4.5 million U.S. children had asthma in 2022, totaling about 1 in every 16 kids – with a much higher prevalence among minorities. Asthma is the third-leading cause of hospitalization among children and it results in approximately 13.8 million missed school days per year. Those absences can lead to serious gaps in learning.
Poor indoor air can also directly impact student learning. High carbon dioxide levels not only lead to foggy thinking and such symptoms as headaches but have been linked to lower test scores.
Everyone from parents to teachers to local leaders should care about this situation, but facility managers or building engineers are in a strong position to do something about it.
Investing in a healthier environment
First, having the facts and figures at the ready can equip you to fight for adequate budgets to help keep the kids and adults in your care safe, healthy and performing.
It’s no big secret that public school budgets are often inadequate, but a recent national report, the 2025 State of Our Schools, produced by the 21st Century School Fund and several partner organizations, quantified that shortfall in detail. The report estimates that school facilities budgets are underfunded by $90 billion, about twice as much as the gap measured a decade ago.
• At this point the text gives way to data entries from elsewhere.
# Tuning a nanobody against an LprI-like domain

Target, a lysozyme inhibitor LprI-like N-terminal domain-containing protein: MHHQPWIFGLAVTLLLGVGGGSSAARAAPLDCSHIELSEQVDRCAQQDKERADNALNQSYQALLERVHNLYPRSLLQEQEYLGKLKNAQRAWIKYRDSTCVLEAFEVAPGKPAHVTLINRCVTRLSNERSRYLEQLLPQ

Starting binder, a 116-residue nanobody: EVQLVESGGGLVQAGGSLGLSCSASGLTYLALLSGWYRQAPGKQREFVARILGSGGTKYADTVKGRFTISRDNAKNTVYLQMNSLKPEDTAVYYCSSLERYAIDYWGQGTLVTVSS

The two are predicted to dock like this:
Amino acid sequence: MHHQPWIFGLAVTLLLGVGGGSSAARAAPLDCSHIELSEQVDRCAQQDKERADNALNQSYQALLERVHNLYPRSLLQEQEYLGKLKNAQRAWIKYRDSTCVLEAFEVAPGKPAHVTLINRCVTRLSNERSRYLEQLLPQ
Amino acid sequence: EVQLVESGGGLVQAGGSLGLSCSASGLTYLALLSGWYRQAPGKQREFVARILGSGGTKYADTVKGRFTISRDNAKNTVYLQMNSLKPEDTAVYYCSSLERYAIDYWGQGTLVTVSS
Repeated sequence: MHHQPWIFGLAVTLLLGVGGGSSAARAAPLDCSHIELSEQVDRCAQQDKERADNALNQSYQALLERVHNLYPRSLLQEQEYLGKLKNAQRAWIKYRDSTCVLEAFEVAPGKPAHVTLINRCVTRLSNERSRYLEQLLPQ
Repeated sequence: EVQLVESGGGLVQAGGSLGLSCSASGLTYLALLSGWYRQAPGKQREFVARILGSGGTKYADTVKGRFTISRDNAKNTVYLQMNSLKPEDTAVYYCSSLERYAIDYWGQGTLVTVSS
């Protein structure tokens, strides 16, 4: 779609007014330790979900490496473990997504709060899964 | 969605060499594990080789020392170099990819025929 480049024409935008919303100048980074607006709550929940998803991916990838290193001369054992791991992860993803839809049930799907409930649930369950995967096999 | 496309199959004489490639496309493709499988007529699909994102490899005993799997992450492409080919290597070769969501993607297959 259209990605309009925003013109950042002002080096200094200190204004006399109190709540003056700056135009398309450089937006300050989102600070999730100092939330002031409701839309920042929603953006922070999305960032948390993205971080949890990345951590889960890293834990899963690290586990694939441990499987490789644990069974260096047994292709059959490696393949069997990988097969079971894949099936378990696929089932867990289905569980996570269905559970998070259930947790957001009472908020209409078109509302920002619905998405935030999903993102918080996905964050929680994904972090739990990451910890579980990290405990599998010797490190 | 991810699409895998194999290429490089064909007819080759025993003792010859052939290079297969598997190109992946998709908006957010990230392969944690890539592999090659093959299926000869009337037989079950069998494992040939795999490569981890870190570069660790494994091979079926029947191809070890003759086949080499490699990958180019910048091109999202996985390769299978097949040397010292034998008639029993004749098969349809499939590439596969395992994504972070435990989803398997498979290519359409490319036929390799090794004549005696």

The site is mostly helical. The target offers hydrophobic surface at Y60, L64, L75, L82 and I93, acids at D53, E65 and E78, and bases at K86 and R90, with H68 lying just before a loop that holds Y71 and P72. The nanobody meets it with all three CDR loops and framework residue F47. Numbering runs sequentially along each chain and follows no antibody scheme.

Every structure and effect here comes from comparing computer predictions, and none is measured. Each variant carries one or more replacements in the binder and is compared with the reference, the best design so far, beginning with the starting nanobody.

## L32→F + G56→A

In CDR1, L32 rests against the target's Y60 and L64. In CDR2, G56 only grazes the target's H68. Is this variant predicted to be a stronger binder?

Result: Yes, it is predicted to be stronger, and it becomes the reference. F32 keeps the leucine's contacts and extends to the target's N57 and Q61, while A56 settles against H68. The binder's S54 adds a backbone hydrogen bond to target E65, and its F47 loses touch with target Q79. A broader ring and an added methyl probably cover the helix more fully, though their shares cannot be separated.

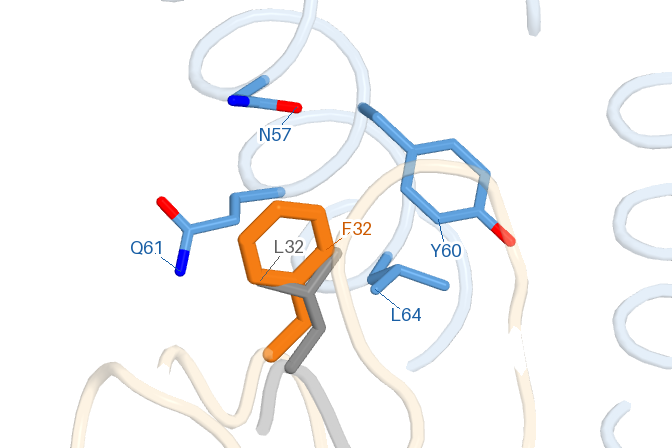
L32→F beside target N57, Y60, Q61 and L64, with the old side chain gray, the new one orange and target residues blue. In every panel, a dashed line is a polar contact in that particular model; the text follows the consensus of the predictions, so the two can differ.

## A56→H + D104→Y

Altogether, U.S. public K-12 schools constitute over 8 billion square feet of facilities that are, on average, about 40 years old. As the report notes, “it is not unusual to find public schools without air conditioning, mechanical ventilation, or air filtration.” As average temperatures rise with climate trends, outdated HVAC systems become an even bigger problem.
While curing the national budget shortfall is a larger discussion, local school districts are where many of the critical funding decisions are made. And here is where the case for not shortchanging our kids will have the greatest impact.
What leading districts are doing
While HVAC upgrades are often needed – and proper maintenance of these systems is always essential – there are many other actions school facility managers and administrators can take to create healthier classroom environments. One strategy that is well suited for schools is green cleaning, i.e., using cleaning products without harmful chemicals.
While cleaning products must be effective enough to thwart mold, dust and dirt and ward off pests, they should not be so potent as to irritate children’s sensitive respiratory systems. A number of states require school green cleaning policies and practices.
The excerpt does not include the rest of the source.